> Your goal
Identify every line in the records below that contains the word "beside", and reproduce each one.

START Dataset records

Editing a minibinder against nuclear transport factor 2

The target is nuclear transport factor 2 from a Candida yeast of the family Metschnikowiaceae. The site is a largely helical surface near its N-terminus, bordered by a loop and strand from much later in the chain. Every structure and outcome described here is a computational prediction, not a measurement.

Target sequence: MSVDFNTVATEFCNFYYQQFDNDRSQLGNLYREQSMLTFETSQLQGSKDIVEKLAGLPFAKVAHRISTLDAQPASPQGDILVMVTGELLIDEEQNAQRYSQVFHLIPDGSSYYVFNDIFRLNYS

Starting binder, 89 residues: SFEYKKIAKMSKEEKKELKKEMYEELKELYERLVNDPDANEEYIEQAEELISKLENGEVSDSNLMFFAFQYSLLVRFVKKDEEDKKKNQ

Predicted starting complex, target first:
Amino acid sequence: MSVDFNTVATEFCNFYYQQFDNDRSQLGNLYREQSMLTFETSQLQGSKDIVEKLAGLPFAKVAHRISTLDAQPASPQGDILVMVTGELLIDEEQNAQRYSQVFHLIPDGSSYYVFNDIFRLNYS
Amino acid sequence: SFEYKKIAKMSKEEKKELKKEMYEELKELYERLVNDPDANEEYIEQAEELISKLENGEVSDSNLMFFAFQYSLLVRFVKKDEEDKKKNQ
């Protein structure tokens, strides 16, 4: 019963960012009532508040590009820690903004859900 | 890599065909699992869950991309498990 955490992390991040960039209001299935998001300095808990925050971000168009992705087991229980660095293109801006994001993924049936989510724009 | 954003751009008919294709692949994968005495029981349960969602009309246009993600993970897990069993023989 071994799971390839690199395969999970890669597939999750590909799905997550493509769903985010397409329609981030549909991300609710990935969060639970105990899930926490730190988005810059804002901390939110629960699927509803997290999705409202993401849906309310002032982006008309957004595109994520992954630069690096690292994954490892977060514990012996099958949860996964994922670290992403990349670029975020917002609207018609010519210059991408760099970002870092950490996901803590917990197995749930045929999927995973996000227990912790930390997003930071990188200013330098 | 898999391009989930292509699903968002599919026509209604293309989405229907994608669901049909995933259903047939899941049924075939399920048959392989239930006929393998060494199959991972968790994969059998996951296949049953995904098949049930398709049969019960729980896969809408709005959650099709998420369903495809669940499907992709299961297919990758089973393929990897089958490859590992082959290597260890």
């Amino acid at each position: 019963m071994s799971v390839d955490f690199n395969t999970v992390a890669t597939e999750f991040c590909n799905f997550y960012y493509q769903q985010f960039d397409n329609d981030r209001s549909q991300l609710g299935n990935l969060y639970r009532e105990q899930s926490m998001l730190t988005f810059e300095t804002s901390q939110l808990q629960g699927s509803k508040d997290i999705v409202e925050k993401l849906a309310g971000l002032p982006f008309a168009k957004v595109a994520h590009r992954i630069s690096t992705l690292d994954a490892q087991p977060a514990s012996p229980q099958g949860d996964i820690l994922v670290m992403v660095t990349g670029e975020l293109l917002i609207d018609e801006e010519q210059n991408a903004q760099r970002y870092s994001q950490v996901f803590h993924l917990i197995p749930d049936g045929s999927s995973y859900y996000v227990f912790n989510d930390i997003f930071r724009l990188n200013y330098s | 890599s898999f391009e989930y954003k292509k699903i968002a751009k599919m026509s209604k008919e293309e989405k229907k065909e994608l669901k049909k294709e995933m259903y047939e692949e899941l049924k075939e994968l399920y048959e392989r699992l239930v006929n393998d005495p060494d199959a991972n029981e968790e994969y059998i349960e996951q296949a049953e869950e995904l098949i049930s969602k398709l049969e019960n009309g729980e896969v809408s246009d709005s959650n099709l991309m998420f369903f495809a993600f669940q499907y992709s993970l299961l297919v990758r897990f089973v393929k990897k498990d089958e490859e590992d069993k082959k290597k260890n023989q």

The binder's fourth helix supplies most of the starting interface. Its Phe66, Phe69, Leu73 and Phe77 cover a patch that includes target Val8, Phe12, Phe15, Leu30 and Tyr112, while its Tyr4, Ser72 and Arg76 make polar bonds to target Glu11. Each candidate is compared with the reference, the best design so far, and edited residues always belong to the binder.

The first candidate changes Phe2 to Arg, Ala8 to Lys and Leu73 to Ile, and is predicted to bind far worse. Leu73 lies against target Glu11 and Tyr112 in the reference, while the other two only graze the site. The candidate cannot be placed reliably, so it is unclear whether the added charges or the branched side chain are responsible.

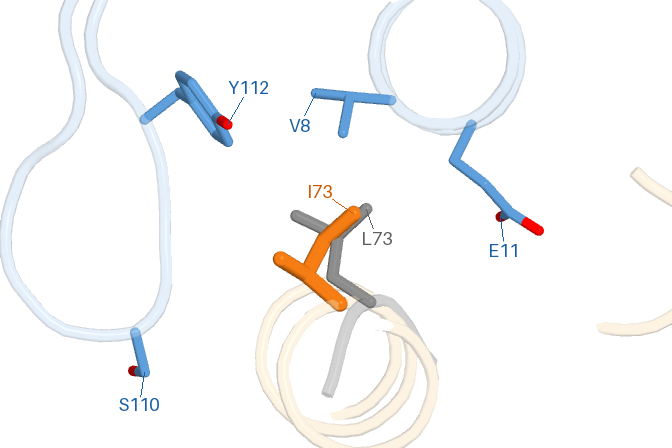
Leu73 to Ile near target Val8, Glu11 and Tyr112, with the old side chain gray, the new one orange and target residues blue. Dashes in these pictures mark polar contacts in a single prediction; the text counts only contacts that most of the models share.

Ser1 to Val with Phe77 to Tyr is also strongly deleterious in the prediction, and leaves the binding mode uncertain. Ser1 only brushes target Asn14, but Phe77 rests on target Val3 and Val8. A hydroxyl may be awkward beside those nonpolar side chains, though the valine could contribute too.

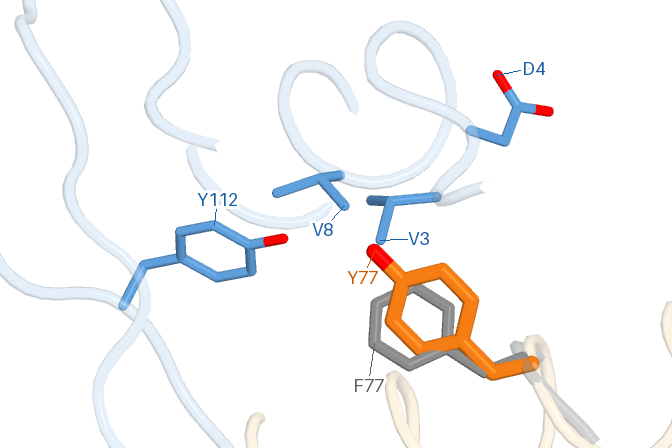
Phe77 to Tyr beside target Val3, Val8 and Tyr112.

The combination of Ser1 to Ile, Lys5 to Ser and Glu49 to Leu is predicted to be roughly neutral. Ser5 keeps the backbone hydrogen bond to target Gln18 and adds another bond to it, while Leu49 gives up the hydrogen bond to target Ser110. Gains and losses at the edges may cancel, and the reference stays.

END Dataset records

> Response
Ser1 to Val with Phe77 to Tyr is also strongly deleterious in the prediction, and leaves the binding mode uncertain. Ser1 only brushes target Asn14, but Phe77 rests on target Val3 and Val8. A hydroxyl may be awkward beside those nonpolar side chains, though the valine could contribute too.
Phe77 to Tyr beside target Val3, Val8 and Tyr112.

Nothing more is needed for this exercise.